Taboos occur in everyday life as part of language and culture. One typical way of addressing them is through euphemism; however, sometimes the taboo is broken in informal, interpersonal or joking situations in phenomena like friendly banter or playing the dozens. With this in mind, this article aims to analyze the linguistic resources employed in the US sitcom Black-ish (2014-) to convey the boundaries between the need for respect for black racial backgrounds and the breaking of existing taboos for shock value or in friendly environments within the humorous context projected by the series. To this end, we rely on appraisal theory. The results will show how the series uses x-phemism and polarization as major resources of the black community to reflect their assimilation, separation, integration or marginalization in the United States in the twenty-first century.Keywords: racial taboo; x-phemism; playing the dozens; Black-ish; humor; appraisal theory

Author Biographies

Raquel Sánchez Ruiz, Universidad de Castilla-La Mancha
Dr. Raquel Sánchez Ruiz is an Assistant Professor (tenure track) at the Faculty of Education in Albacete (UCLM), where she has been teaching in the Department of Modern Languages (English) for nine years. She has published papers on linguistics and discourse analysis in peer-reviewed journals and is interested in political discourse, discourse analysis and taboo.

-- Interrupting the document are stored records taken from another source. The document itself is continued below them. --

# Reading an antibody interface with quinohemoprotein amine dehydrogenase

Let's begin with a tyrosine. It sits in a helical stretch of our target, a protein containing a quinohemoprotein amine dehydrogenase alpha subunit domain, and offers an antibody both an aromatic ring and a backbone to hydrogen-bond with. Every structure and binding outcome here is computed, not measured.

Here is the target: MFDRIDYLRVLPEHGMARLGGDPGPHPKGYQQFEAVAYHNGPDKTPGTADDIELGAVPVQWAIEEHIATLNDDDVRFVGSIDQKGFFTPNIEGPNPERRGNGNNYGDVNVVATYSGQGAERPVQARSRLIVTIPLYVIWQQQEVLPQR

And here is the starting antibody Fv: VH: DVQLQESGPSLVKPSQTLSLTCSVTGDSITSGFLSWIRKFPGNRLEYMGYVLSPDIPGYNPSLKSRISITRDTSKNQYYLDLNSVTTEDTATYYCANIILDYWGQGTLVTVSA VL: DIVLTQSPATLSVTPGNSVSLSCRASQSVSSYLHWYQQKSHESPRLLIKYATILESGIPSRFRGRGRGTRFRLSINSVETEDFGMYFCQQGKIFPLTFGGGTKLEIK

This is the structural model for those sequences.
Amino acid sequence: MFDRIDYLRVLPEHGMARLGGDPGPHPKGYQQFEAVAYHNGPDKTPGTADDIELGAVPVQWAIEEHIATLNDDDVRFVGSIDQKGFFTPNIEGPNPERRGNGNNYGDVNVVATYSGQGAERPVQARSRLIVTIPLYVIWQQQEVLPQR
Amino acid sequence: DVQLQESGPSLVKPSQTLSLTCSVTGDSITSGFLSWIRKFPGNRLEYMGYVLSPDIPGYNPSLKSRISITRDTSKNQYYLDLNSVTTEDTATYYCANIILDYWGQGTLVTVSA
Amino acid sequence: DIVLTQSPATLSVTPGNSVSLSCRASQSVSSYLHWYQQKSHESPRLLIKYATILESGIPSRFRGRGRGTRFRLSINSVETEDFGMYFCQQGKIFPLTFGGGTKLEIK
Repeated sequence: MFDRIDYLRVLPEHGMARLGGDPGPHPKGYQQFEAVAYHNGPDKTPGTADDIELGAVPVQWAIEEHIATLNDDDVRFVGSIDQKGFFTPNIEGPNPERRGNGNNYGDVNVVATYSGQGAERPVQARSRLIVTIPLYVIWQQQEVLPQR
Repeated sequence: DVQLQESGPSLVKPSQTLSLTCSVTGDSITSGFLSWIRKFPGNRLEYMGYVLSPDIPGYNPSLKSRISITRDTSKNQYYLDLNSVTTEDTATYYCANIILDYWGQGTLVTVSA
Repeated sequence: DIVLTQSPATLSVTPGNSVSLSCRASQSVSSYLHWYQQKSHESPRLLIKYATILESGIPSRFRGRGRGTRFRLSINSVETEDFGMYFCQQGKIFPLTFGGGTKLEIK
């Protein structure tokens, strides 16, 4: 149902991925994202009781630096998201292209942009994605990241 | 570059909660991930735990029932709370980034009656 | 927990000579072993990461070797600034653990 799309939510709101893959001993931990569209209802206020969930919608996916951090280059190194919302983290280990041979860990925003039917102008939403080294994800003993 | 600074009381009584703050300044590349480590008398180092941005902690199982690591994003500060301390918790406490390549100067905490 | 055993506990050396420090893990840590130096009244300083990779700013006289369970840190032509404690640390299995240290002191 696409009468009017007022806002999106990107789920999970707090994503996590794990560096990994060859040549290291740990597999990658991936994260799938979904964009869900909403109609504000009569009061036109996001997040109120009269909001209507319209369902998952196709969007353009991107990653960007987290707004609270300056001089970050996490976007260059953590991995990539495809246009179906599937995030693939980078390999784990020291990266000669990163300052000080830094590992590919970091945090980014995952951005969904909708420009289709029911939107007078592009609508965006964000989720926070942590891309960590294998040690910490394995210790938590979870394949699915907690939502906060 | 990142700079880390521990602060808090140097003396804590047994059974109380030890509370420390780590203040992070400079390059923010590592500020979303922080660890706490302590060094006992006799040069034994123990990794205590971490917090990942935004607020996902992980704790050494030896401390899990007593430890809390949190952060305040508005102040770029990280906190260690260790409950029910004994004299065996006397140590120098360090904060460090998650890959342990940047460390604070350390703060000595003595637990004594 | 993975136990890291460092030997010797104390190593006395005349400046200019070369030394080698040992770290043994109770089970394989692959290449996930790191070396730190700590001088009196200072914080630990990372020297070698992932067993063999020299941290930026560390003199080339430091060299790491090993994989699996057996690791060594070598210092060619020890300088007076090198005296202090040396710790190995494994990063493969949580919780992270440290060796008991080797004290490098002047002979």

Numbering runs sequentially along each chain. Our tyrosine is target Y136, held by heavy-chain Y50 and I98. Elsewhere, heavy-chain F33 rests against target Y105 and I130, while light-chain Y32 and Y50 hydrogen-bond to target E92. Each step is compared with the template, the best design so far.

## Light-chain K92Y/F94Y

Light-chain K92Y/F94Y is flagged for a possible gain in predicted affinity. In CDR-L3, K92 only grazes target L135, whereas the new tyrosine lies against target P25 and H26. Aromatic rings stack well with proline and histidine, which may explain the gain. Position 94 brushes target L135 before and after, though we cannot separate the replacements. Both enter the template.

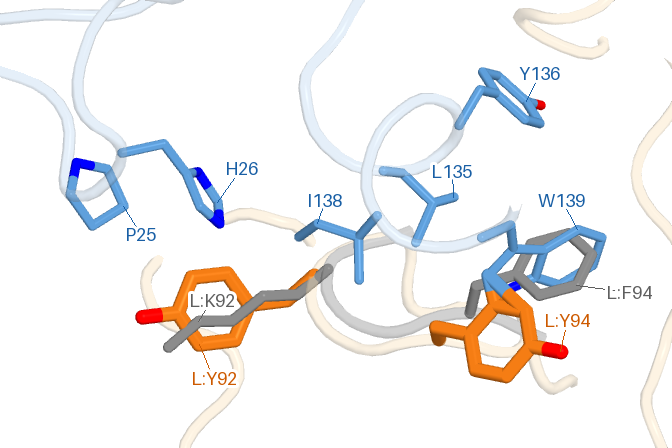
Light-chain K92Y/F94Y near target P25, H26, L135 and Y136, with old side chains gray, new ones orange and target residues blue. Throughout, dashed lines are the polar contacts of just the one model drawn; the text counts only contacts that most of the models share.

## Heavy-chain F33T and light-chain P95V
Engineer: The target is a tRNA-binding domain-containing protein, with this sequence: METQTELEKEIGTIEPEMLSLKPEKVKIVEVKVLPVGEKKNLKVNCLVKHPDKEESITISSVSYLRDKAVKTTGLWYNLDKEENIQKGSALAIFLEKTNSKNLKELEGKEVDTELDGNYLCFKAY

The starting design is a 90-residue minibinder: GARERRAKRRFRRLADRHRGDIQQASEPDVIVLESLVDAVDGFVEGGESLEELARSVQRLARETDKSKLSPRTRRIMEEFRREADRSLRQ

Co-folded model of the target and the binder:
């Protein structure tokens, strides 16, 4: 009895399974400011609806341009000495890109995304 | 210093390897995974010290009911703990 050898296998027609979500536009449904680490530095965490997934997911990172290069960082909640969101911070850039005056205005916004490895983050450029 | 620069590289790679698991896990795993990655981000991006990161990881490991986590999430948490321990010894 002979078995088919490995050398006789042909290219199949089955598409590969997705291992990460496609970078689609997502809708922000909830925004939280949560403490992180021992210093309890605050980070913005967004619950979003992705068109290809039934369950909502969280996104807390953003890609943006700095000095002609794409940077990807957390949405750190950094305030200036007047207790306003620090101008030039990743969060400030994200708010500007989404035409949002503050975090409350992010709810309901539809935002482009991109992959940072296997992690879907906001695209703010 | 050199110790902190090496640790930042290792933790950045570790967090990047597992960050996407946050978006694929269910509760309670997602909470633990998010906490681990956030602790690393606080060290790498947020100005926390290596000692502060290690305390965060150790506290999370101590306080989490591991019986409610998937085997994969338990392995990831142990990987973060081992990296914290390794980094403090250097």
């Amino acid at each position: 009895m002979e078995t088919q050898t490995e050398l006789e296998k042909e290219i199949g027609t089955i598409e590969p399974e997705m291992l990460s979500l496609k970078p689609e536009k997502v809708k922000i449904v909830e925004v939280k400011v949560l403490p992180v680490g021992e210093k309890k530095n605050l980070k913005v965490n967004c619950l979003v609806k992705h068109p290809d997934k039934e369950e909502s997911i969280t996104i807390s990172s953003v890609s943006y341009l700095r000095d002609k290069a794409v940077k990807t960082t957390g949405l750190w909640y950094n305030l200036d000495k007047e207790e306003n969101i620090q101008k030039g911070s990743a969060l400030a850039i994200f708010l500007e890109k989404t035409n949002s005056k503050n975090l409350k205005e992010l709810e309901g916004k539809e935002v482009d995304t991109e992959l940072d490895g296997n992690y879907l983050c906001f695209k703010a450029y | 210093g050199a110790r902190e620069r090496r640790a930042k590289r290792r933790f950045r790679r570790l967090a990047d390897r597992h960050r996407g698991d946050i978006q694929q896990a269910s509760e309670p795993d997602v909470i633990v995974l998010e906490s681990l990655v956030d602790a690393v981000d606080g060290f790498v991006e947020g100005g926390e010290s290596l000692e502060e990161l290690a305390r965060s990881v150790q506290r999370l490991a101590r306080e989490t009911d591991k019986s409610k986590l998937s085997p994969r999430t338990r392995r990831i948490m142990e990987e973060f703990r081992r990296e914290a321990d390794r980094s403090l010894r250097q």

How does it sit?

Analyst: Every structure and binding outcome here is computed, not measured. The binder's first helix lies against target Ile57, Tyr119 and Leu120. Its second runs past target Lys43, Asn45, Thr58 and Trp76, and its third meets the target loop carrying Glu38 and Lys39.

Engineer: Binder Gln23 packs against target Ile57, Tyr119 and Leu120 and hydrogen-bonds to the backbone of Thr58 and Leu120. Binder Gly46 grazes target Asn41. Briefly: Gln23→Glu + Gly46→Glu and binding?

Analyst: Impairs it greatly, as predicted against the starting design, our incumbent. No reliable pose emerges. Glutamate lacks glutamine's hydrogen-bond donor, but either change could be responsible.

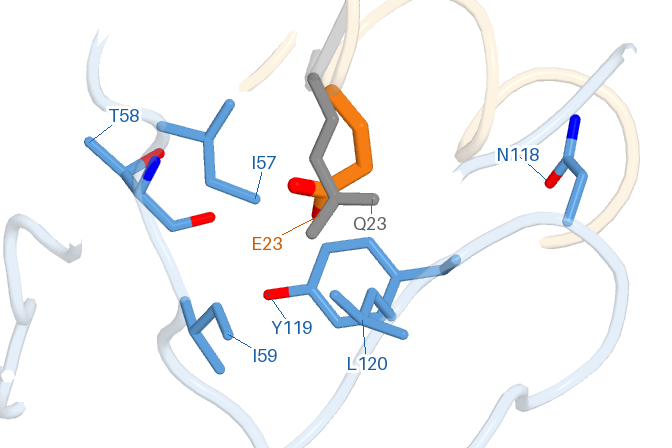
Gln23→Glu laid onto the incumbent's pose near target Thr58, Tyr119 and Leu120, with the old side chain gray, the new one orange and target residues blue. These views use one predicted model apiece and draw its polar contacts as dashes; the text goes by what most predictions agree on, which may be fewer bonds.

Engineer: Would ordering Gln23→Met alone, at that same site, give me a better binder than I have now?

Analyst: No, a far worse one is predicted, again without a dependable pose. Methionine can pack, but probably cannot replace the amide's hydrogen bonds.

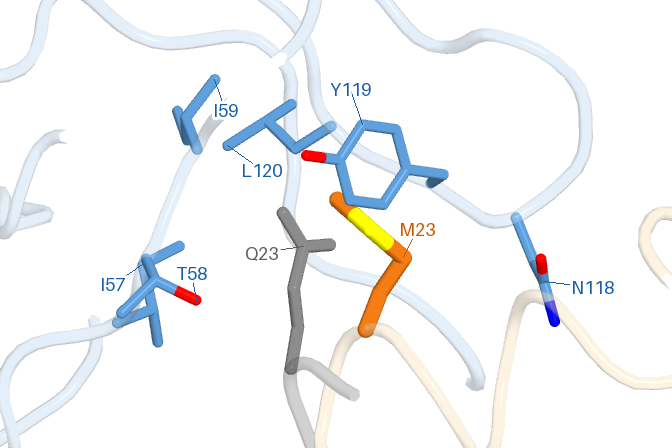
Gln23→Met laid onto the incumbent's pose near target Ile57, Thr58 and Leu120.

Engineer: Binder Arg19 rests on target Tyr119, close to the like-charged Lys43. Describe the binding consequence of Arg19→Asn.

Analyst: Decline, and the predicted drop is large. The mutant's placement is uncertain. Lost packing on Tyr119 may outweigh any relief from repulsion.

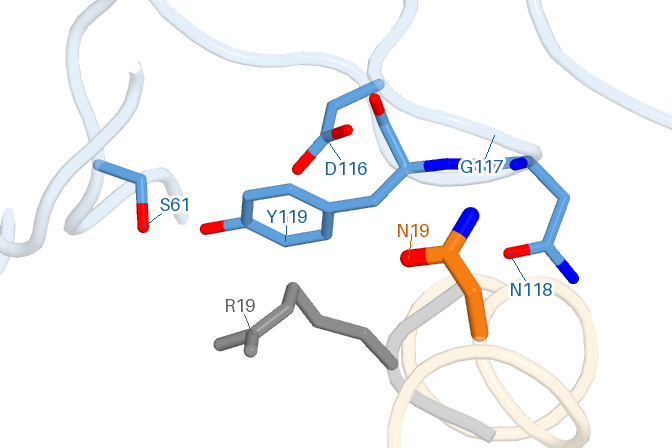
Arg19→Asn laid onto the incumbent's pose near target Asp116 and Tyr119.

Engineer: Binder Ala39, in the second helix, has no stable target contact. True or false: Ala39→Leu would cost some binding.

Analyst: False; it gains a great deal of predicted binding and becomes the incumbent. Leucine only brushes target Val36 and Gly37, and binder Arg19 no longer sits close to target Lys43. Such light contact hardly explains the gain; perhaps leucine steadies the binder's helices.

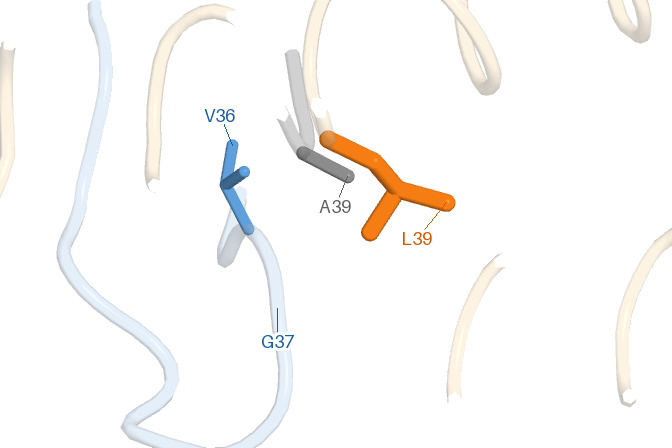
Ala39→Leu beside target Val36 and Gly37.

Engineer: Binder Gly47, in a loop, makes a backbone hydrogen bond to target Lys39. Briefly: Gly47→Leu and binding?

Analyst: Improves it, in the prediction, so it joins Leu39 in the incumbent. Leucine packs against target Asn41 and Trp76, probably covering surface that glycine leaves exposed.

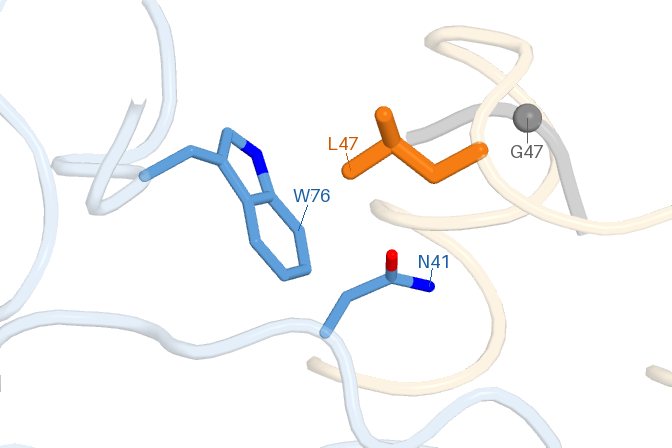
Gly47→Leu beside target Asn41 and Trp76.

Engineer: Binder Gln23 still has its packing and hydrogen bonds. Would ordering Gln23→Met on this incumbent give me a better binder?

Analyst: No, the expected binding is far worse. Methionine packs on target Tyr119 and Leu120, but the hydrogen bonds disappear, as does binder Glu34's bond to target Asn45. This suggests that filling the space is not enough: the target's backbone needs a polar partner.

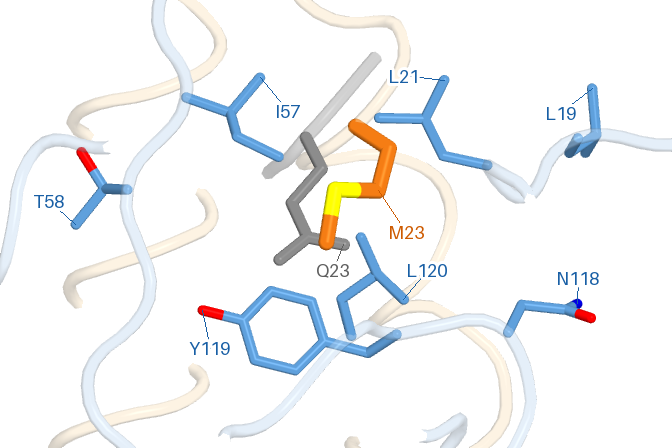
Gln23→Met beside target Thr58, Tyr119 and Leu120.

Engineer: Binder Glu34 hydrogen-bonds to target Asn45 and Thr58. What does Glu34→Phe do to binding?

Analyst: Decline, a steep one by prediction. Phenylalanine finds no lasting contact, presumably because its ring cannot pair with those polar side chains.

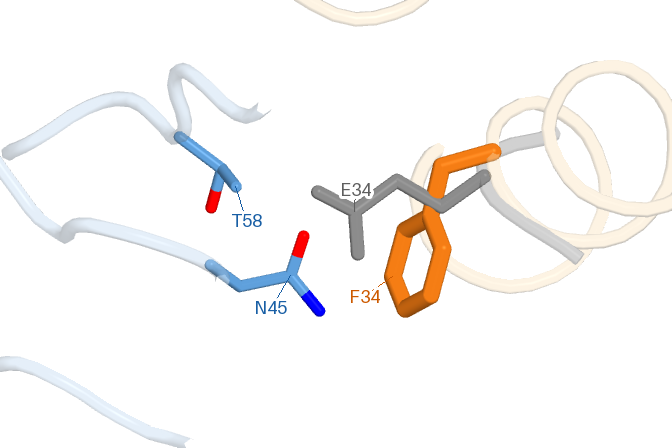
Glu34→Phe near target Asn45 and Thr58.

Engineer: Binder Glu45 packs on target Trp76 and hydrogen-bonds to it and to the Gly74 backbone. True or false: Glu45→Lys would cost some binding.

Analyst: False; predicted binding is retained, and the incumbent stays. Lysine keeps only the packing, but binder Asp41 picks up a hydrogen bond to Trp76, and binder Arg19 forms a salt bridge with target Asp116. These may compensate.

Isabel López Cirugeda, Universidad de Castilla-La Mancha
Dr. Isabel López Cirugeda is an Assistant Professor (tenure track) in the Department of Modern Languages (English) of the Universidad de Castilla-La Mancha. She has been teaching at the Faculty of Education of Albacete (Spain) for sixteen years, on both BA and MA courses. Her research isrelated to political discourse analysis and taboo studies.